Conto integrante do livro "A Versão da Madrasta" |
Toda sua crença na humanidade e no poder infinito da sua mente caem por terra, quando sua sexta cama inflável fura. Principalmente se é inverno e você acorda com o gelo polar do chão subindo por suas costas toda noite, quando ela desinfla.
Por que, como o furo é pequeno demais para achá-lo e tampá-lo, e grande demais para ir perdendo ar após a cama ser inflada, metade da noite ainda temos uma pseudo cama para chamar de nossa, a outra metade é se revirando no chão duro, buscando uma melhor posição.
Contar como fomos parar numa cama inflável digna de acampamentos de verão, é longa e meio tediosa, resta saber que a cama foi o último dos móveis a abandonar o navio. O primeiro foi a mesa, que quebrou no inicio da maior das crises, um pouco antes do desemprego do marido, talvez pressentindo os dias que viriam.

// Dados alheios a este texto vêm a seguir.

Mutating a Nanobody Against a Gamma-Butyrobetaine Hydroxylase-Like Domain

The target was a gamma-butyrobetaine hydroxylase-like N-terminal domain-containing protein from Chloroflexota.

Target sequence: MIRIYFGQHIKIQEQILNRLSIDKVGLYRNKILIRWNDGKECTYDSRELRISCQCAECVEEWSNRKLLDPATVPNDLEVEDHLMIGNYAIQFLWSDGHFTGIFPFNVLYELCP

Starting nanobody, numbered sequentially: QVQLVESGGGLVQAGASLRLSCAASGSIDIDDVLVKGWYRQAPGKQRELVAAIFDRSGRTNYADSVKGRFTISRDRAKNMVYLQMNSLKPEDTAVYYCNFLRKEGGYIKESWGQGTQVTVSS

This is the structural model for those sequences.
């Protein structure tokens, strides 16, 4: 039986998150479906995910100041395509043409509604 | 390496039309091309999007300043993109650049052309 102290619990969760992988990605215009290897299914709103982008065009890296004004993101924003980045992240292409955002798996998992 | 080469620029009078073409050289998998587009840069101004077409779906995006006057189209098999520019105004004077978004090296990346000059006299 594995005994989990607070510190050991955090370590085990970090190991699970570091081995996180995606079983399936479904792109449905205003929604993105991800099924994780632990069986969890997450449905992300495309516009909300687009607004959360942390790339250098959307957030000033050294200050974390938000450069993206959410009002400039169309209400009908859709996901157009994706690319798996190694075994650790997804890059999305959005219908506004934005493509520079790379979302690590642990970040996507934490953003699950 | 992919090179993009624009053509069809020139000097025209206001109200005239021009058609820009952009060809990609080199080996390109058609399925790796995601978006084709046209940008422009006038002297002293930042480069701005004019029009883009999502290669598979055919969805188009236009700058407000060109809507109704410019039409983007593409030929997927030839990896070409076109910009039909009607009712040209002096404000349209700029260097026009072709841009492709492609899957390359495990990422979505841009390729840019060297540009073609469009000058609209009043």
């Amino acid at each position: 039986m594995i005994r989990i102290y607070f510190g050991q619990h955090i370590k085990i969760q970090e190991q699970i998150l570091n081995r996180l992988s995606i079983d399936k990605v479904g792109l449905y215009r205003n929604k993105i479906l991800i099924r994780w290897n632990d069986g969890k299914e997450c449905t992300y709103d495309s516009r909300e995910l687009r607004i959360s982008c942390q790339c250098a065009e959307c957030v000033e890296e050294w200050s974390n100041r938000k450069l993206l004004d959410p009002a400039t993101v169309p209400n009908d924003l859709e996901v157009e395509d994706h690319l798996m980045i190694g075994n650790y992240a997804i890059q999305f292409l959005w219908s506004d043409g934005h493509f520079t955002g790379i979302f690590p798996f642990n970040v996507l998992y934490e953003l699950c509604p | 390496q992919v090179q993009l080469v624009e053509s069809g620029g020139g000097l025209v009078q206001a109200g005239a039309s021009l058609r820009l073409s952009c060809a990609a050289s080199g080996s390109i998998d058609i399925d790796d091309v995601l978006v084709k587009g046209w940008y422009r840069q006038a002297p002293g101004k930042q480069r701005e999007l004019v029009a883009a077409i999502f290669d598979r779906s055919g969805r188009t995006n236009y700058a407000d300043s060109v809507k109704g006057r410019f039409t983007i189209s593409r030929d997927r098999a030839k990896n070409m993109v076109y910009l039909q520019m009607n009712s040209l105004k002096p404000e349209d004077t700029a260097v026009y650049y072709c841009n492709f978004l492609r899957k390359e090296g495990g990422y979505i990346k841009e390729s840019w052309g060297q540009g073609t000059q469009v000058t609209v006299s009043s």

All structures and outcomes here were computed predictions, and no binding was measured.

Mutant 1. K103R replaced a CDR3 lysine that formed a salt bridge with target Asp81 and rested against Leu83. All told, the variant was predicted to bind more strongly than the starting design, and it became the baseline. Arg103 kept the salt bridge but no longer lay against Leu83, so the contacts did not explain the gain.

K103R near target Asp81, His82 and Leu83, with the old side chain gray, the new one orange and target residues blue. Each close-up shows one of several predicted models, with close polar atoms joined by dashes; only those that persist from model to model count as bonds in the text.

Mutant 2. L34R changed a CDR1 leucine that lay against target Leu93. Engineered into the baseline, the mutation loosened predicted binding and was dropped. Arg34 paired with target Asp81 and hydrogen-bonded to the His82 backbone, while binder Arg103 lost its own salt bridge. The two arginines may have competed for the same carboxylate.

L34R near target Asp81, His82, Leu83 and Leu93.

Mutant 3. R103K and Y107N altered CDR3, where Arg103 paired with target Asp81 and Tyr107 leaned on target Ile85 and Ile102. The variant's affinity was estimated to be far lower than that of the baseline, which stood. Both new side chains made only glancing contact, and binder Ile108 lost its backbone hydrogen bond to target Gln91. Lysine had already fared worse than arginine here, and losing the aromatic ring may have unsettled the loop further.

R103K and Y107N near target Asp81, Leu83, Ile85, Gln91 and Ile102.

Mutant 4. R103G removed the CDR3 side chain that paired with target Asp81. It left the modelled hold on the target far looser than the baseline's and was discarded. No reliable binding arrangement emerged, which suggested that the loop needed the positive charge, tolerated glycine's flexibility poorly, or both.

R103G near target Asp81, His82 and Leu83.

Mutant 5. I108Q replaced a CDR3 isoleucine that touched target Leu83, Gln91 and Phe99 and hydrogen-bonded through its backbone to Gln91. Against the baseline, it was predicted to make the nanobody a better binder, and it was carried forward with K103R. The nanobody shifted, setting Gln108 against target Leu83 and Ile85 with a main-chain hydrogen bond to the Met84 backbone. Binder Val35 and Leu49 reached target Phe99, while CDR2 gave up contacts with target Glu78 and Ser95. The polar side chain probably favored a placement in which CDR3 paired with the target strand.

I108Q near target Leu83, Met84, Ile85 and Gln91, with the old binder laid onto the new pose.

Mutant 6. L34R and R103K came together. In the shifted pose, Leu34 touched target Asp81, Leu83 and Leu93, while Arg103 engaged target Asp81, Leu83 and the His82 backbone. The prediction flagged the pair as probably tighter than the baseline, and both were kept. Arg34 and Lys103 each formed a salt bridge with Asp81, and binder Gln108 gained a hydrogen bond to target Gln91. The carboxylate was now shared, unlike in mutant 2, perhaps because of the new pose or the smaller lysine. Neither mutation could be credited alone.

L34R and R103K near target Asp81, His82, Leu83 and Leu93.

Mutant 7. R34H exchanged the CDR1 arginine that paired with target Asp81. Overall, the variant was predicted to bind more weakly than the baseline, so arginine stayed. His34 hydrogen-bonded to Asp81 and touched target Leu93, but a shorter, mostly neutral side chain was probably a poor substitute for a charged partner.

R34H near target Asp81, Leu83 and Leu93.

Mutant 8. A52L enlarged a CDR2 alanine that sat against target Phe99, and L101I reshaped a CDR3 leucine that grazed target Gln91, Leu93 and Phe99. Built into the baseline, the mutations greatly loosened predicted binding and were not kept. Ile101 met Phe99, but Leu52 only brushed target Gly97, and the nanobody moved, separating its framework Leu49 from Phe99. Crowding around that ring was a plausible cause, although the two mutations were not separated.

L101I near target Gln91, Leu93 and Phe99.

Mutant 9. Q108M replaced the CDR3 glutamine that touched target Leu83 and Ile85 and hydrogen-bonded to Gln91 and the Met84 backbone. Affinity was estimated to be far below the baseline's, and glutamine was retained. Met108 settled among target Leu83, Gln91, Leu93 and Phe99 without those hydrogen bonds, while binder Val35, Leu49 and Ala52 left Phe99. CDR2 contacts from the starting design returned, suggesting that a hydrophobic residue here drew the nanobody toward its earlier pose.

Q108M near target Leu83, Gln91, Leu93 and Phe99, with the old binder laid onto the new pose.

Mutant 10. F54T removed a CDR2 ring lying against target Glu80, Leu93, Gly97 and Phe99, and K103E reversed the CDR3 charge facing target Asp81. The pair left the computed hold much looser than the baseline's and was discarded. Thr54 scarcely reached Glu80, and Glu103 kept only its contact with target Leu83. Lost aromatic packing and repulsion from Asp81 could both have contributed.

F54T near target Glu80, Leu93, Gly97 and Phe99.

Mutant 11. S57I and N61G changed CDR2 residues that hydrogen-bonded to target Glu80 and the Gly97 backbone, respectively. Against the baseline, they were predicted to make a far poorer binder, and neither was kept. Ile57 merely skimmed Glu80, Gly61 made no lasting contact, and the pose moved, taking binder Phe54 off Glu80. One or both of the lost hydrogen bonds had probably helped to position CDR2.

Como um motim, moveis e eletrodomésticos foram se quebrando um a um, sobrando apenas o básico para sobrevivência. E, a cama, que nos abandonou num estalar continuo, até não conseguir manter-se mais na sua função maior, que é a de permitir uma noite de sono tranquila.
Constatado que não haveria mais cama, surgiu a dúvida: o que fazer? Quando o dinheiro não dá para comprar cama nova, sequer um colchão de quinta, resta a opção, colchonetes ou cama inflável? O preço definiu a escolha e foi assim, que começou toda uma dinastia de camas infláveis em nossa casa.
Dormir numa cama inflável é uma arte. Primeiro é preciso liberar todo o seu lado infantil - a sensação é quase a mesma de brincar de pula-pula.
Segundo: uma parceria com seu companheiro é fundamental, afinal, um outro brinquedo bastante similar a uma cama inflável é uma gangorra. Se um lado desce, o outro sobe e se o lado que descer foi mais abrupto, o lado que sobe pode acabar no chão, numa cena digna da maior das videos-cacetadas.
Terceiro, e não menos importante, mantenha crianças e/ou animais distantes da mesma, por que por mais que a propaganda mostre um trator passando por cima da cama e um prego sendo empurrado e ela lá, impávida e colossal - isto não é verdade, ela fura com um arrastar da sua unha mal-cortada do dedão do pé. Ou com uma vareta de plástico sendo espetada nela...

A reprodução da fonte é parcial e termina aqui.